Es
preciso que el imperativo masculino secularmente impuesto y que legitima las
agresiones psicológicas, físicas y sexuales contra las mujeres, cese ya. Es
hora de barrer por completo con el nefasto orden patriarcal, que justifica y sostiene
relaciones de subordinación y dependencia contra las mujeres y una falsa,
absurda y anacrónica superioridad masculina.

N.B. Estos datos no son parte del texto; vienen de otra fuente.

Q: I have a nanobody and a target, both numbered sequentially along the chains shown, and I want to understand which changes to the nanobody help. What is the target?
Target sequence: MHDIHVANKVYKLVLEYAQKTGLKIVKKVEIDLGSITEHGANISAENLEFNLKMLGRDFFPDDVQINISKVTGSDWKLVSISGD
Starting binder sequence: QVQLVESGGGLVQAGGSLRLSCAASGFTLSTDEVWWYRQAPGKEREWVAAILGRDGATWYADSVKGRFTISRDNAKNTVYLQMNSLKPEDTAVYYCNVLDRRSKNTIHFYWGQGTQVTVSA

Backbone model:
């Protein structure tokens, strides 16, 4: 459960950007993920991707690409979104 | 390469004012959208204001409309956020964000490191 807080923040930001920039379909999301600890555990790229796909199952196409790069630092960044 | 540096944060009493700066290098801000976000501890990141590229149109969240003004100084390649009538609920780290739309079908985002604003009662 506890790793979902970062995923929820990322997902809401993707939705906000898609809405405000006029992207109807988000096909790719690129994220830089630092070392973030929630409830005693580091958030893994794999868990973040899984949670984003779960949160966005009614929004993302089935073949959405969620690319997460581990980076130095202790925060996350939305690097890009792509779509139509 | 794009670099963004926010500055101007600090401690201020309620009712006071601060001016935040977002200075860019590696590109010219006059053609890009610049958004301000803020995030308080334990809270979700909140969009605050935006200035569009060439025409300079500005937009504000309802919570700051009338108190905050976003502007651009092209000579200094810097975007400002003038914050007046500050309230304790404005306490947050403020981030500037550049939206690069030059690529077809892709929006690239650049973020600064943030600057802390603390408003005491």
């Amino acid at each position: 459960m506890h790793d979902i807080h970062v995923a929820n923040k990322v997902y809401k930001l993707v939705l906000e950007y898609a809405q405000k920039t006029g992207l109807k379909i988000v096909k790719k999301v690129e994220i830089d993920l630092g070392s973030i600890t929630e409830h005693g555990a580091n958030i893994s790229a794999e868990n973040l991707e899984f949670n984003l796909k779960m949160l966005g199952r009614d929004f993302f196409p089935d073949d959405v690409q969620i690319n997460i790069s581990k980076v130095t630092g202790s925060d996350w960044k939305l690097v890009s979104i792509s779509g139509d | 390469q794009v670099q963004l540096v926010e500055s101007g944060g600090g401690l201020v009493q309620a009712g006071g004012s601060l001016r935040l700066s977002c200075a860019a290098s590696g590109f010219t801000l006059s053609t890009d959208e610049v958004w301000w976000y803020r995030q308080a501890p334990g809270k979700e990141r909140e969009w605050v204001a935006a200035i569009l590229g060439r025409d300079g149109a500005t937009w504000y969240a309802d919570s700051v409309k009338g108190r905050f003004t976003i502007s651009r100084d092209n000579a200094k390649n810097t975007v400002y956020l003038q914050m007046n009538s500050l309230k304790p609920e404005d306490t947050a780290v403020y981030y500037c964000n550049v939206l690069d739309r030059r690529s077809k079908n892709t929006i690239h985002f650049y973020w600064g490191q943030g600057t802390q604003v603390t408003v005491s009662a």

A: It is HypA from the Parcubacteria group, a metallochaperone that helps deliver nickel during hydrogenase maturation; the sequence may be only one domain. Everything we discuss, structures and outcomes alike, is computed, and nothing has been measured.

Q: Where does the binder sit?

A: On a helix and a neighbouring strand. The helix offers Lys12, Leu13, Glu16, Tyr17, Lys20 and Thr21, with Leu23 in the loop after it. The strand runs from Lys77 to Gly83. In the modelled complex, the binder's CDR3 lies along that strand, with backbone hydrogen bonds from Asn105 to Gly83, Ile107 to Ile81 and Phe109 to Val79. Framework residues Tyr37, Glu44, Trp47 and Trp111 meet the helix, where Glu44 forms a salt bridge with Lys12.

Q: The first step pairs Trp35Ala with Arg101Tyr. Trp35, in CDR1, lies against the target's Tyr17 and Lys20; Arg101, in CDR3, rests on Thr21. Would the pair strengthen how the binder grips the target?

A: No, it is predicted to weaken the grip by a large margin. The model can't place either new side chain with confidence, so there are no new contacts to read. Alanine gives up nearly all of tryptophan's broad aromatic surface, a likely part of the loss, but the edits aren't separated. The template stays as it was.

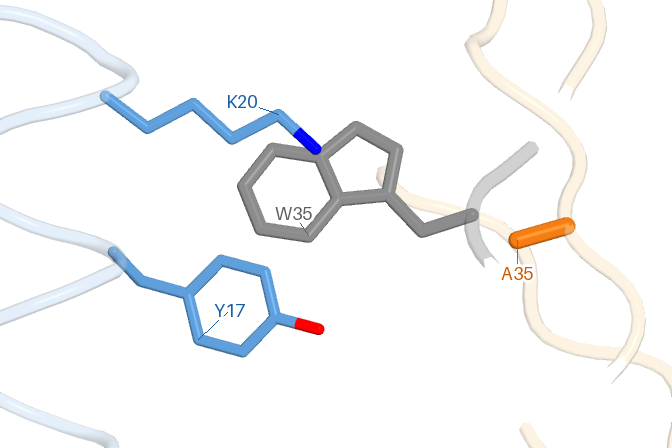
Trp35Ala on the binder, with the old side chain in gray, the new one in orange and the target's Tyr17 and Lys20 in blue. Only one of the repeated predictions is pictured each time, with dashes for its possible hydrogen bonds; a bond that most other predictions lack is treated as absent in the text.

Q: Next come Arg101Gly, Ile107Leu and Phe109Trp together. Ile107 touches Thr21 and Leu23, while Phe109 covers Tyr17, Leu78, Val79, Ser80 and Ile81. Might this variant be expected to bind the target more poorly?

Pedro Rivera Ramos / Especial para
Con Nuestra América
Desde
Ciudad Panamá
No hay duda que la
mujer ha alcanzado grandes logros y no pocos avances en el ejercicio de sus
derechos y en la igualdad con sus semejantes. Pero esa mujer que ha sido
inspiración permanente de poetas, crucial en la caída de imperios poderosos y
que ha sido capaz hasta de fundar naciones, sigue aun confrontando en la
actualidad, no solo grandes obstáculos para su integración y desarrollo plenos,
sino soportando grandes injusticias y no pocas desigualdades. En el mundo de
hoy dos de cada tres personas analfabetas son mujeres y el 60 % de los pobres
están constituidos por ellas. Siguen siendo las principales víctimas del
desempleo, del empleo precario y de las agresiones familiares; de los salarios
injustos y el estereotipo de las profesiones; de las limitaciones a la
participación política y a la preservación de su salud reproductiva.
Una
de las lacras más infames que padecen las mujeres, son las agresiones y
maltratos machistas y misóginos que sufren por su género. Ello evidentemente es
reflejo de una compleja problemática que rodea y determina los actos violentos
contra las mujeres y cuya solución pasa primeramente, por comprender las claves
que los sostienen socialmente. El maltrato hacia las mujeres sigue haciendo de
nuestras sociedades, conglomerados humanos injustos y desiguales.
De
allí que nada será nunca suficiente, para profundizar en la necesidad de la
visibilidad y sensibilización social, hacia el cada vez más extendido problema
de la violencia contra las mujeres.
Violencia que en ninguna de sus formas y manifestaciones: física, sexual
o emocional, representan hechos de carácter aislado o están desprovistas de una
serie de mitos y prejuicios, que aún en nuestros días, suelen dificultar la
comprensión a plenitud de esta realidad como un verdadero problema social y de
derechos humanos.
Este
fenómeno cultural, social y económico de alcance universal y que solo a fines
de la década de los 80 comenzó a adquirir la prioridad que merecía, fue
catalogado recientemente por la Organización Mundial de la Salud (OMS), “como
un problema de salud global de proporciones epidémicas”. Y es que las cifras son tan alarmantes
como aterradoras y alcanza no sólo los hogares y los centros laborales; sino
también los centros de estudio y la vida pública y política de las mujeres.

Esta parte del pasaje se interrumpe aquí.